Time also has made me realize that even if you know the airplane you are flying intimately well, you still can't score a perfect approach every time. My logbook says I've got 5,500 hours of Canadair Regional Jet time, but I still can't tell you the secret to making a good landing when the airplane is lightly loaded. The CRJ is notoriously fickle when it comes to landing at low landing weights. More often than not, it tends to drop on the runway instead of rolling on smoothly. In the summer, when the black rubber tire marks on the runways are hot from the sun, it's even worse, because just as the airplane gets over the runway, the tail lifts into the air, almost like it is fighting your urge to land, and it's easy to float past the touchdown zone. I've become pretty good at adding just a touch of thrust when necessary to avoid losing too much speed, but I still haven't perfected a technique for light-airplane landings. My usual result isn't so much a landing as a blasé arrival.

But after 5,000 landings (and counting), I've discovered three universal truths. The first is that the fun and challenge of a great approach and landing never go away, leaving the pilot feeling much like a surfer looking for the perfect wave. For all the landings I've done, I can specifically recall the details and quality of perhaps two or three dozen. The adage that learning to land is the most difficult part of learning to fly is very true, because it is different every single time, and so on every single landing, you have to do something a little bit different from the last time, from the first landing of your career to the last. On landings, especially, the learning never stops.

The second truth I've accepted is that for all on board, pilots and nonpilots, frequent fliers and first-timers, the landing is the universal barometer for gauging the flight. So often I've had to fly through lousy weather to get to the destination, and I've been able to salvage the ride for a lot of passengers with a nice landing. Alternatively, a smooth ride followed by a pancake leaves a bitter taste in everyone's mouth, including that of members of the crew. Two times I've been in the back of airliners as a passenger when the landings were so bad the crews felt obligated to make an apology on the public address system.

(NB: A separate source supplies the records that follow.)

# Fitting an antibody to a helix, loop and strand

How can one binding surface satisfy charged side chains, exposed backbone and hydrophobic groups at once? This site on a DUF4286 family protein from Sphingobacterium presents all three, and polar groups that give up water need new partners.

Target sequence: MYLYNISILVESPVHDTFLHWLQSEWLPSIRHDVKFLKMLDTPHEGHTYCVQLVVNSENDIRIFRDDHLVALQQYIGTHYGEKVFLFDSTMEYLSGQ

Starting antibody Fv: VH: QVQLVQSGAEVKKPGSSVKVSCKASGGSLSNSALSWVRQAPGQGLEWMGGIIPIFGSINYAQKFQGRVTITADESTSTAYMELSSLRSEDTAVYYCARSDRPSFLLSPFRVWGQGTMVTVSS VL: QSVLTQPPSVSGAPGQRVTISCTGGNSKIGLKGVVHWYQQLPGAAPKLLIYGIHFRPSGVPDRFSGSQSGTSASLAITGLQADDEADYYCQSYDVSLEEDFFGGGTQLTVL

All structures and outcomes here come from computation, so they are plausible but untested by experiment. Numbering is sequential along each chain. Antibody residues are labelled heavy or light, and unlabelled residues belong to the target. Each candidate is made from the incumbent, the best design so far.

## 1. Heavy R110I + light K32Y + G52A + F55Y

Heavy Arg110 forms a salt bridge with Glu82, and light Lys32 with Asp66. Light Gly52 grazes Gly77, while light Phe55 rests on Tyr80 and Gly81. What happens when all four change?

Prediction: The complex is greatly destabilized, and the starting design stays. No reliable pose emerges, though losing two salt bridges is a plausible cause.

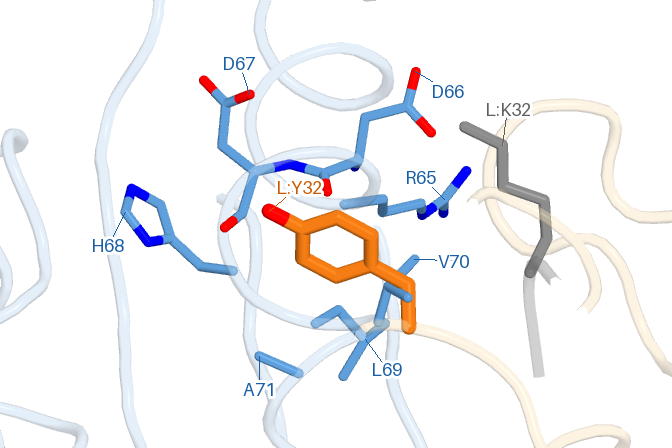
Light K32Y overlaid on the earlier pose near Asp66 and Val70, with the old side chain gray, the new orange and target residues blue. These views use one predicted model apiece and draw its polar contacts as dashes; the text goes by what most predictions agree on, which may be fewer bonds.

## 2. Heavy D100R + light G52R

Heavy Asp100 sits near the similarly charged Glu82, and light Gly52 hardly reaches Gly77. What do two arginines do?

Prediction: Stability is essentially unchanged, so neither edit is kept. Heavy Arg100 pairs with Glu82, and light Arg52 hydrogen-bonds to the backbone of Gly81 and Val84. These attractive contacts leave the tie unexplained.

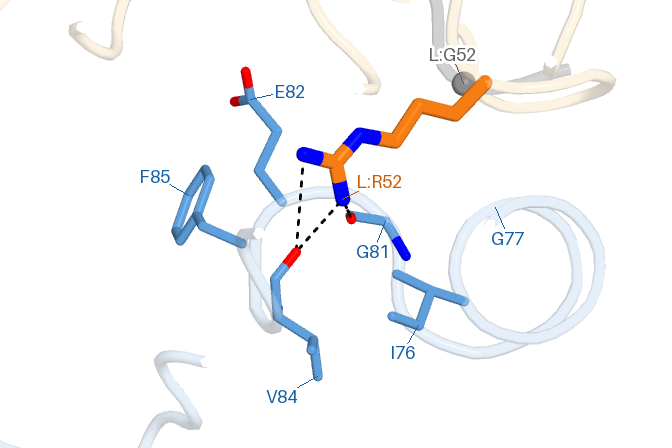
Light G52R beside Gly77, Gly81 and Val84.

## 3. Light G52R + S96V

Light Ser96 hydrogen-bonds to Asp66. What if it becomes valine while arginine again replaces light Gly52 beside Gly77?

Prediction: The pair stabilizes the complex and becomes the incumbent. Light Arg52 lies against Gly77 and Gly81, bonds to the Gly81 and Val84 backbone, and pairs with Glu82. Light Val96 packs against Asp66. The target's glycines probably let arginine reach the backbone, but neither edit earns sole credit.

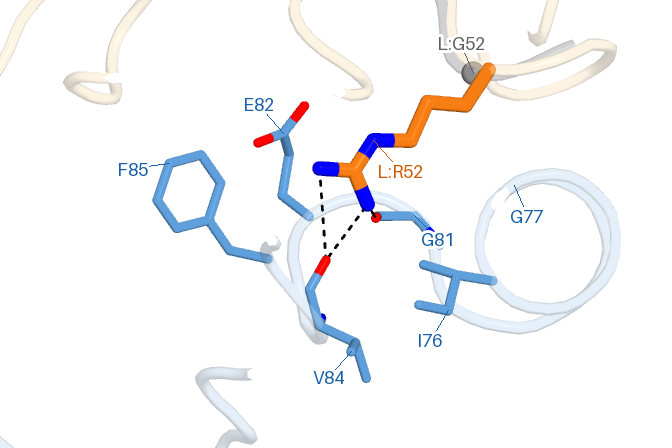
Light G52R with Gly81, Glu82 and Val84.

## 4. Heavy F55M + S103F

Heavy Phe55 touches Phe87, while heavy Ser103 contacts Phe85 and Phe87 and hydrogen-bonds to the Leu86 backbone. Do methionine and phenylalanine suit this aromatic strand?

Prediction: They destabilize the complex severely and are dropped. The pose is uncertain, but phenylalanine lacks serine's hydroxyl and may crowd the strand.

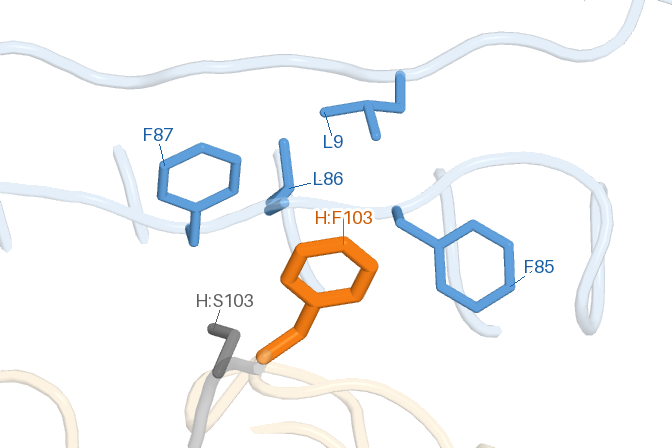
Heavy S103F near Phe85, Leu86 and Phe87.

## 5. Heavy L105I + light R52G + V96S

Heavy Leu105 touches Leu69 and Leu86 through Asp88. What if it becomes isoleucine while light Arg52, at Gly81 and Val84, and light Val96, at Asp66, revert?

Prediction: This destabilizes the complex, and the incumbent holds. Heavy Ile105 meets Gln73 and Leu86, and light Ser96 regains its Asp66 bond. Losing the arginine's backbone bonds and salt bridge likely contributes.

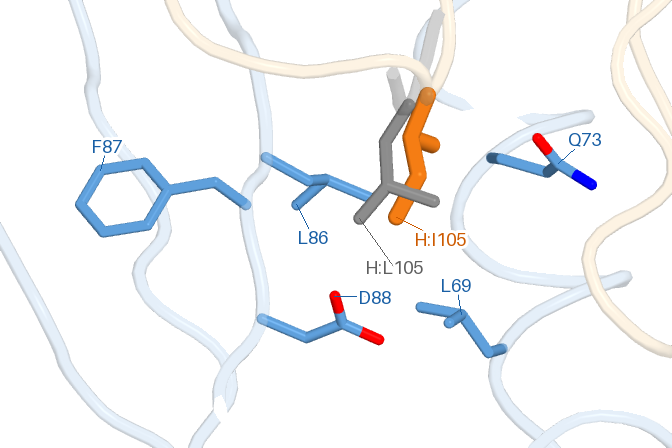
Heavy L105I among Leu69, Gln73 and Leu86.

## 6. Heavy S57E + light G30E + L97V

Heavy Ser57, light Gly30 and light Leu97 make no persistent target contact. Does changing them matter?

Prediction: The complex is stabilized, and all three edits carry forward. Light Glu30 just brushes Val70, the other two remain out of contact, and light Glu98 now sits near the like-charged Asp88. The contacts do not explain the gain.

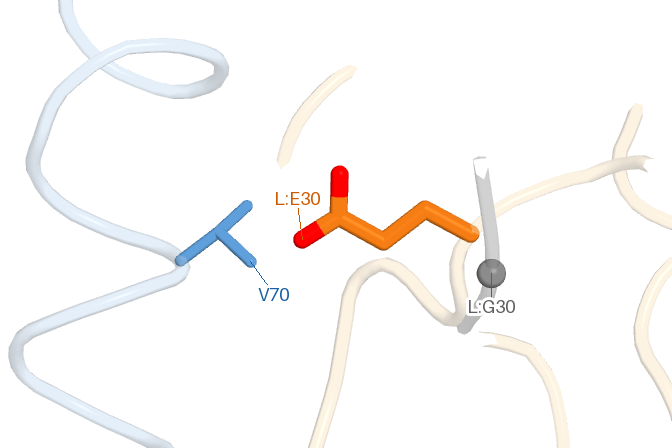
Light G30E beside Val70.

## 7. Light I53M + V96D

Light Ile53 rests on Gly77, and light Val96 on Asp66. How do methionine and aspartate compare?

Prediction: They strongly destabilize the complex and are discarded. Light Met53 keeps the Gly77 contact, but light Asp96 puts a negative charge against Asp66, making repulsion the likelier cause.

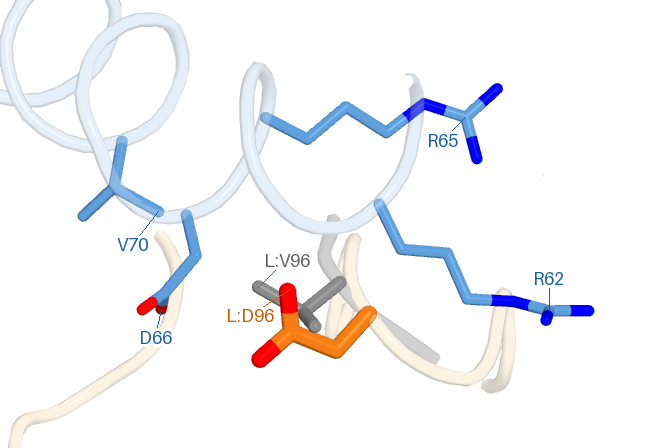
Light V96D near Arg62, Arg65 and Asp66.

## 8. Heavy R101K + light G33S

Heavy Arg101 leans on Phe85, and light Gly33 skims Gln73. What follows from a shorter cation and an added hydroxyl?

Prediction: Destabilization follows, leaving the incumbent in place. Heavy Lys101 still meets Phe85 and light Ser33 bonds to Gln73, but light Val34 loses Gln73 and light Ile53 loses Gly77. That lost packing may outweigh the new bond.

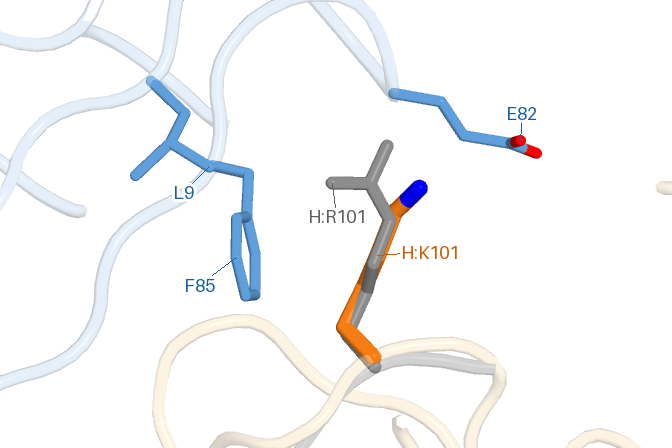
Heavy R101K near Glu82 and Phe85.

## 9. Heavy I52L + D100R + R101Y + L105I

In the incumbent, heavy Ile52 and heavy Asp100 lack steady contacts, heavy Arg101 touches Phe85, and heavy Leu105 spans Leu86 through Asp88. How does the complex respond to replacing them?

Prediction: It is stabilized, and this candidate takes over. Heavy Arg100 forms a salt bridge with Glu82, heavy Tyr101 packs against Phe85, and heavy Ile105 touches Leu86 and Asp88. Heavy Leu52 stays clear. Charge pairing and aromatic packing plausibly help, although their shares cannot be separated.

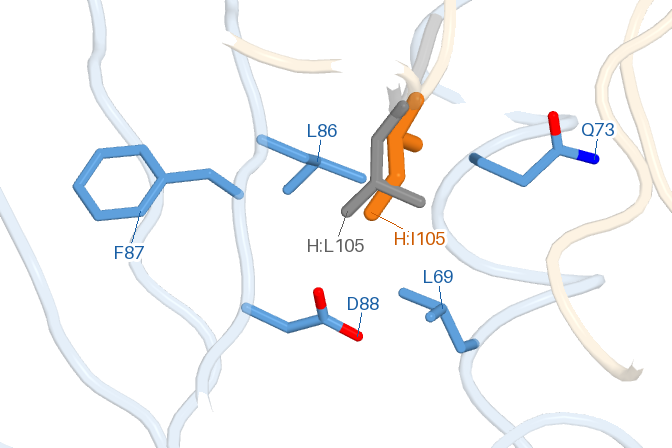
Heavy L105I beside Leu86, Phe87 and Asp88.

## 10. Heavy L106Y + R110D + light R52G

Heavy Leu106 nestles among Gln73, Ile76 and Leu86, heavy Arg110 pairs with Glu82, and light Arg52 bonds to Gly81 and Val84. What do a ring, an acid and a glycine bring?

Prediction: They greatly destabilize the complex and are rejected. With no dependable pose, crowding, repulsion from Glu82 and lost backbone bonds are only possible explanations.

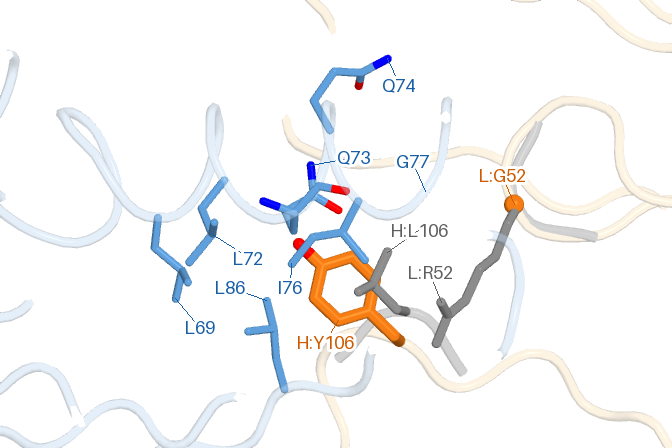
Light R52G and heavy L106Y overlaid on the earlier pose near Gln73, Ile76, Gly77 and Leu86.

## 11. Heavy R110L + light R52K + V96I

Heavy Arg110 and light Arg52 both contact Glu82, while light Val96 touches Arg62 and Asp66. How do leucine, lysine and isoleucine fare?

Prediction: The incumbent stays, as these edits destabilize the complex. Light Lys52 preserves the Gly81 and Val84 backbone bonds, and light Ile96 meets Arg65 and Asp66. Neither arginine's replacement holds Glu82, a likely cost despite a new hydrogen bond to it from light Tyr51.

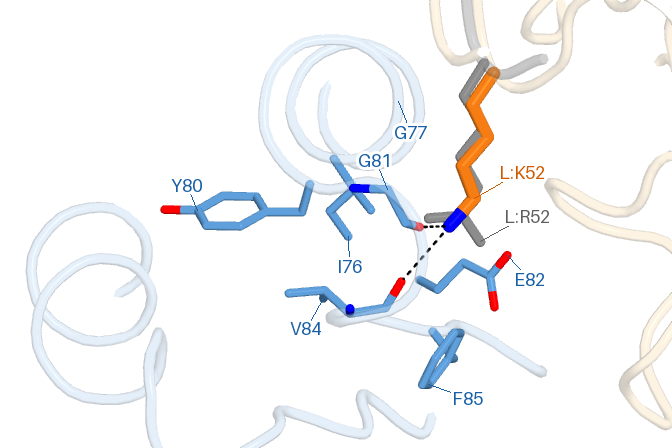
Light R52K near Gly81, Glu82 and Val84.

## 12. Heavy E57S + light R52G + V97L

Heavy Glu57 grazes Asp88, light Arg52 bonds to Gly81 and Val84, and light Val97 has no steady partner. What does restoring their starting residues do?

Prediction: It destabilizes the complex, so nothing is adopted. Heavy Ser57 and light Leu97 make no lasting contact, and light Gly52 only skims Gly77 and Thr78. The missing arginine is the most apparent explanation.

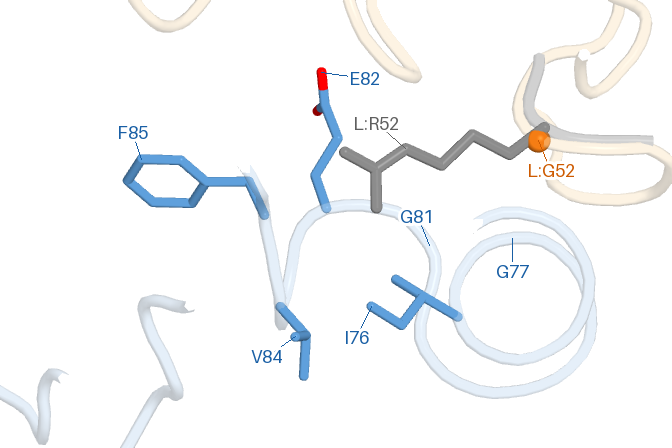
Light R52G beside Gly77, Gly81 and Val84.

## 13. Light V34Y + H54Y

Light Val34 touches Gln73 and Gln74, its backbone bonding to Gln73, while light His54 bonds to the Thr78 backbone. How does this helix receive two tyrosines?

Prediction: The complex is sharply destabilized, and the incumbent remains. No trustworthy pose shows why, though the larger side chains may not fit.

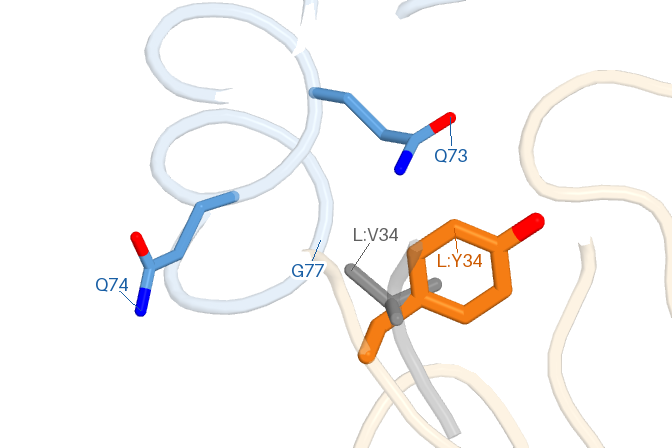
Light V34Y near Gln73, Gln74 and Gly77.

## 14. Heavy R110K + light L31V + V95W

The landing is the one part of the flight we all experience together. I've been spared the embarrassment of a public apology, and hope to remain so.

The third truth I've learned is that no matter how great one landing might be (for some of mine I felt justified trying to sell the movie rights), and no matter how bad some might be (overhead bins have been opened with real clankers), you will always try to improve on your best one to make it just a little bit better. We are not smart enough to just walk away and let it go. We are too stubborn to do that. And so we come to the realization that all we can do, like the golfer who hits the 6-foot drive, is keep practicing until the next time we land so softly that we brag about asking the tower to confirm we are on the ground. And then the cycle starts again.

Chip Wright, of Hebron, Kentucky, is a captain on a regional airline.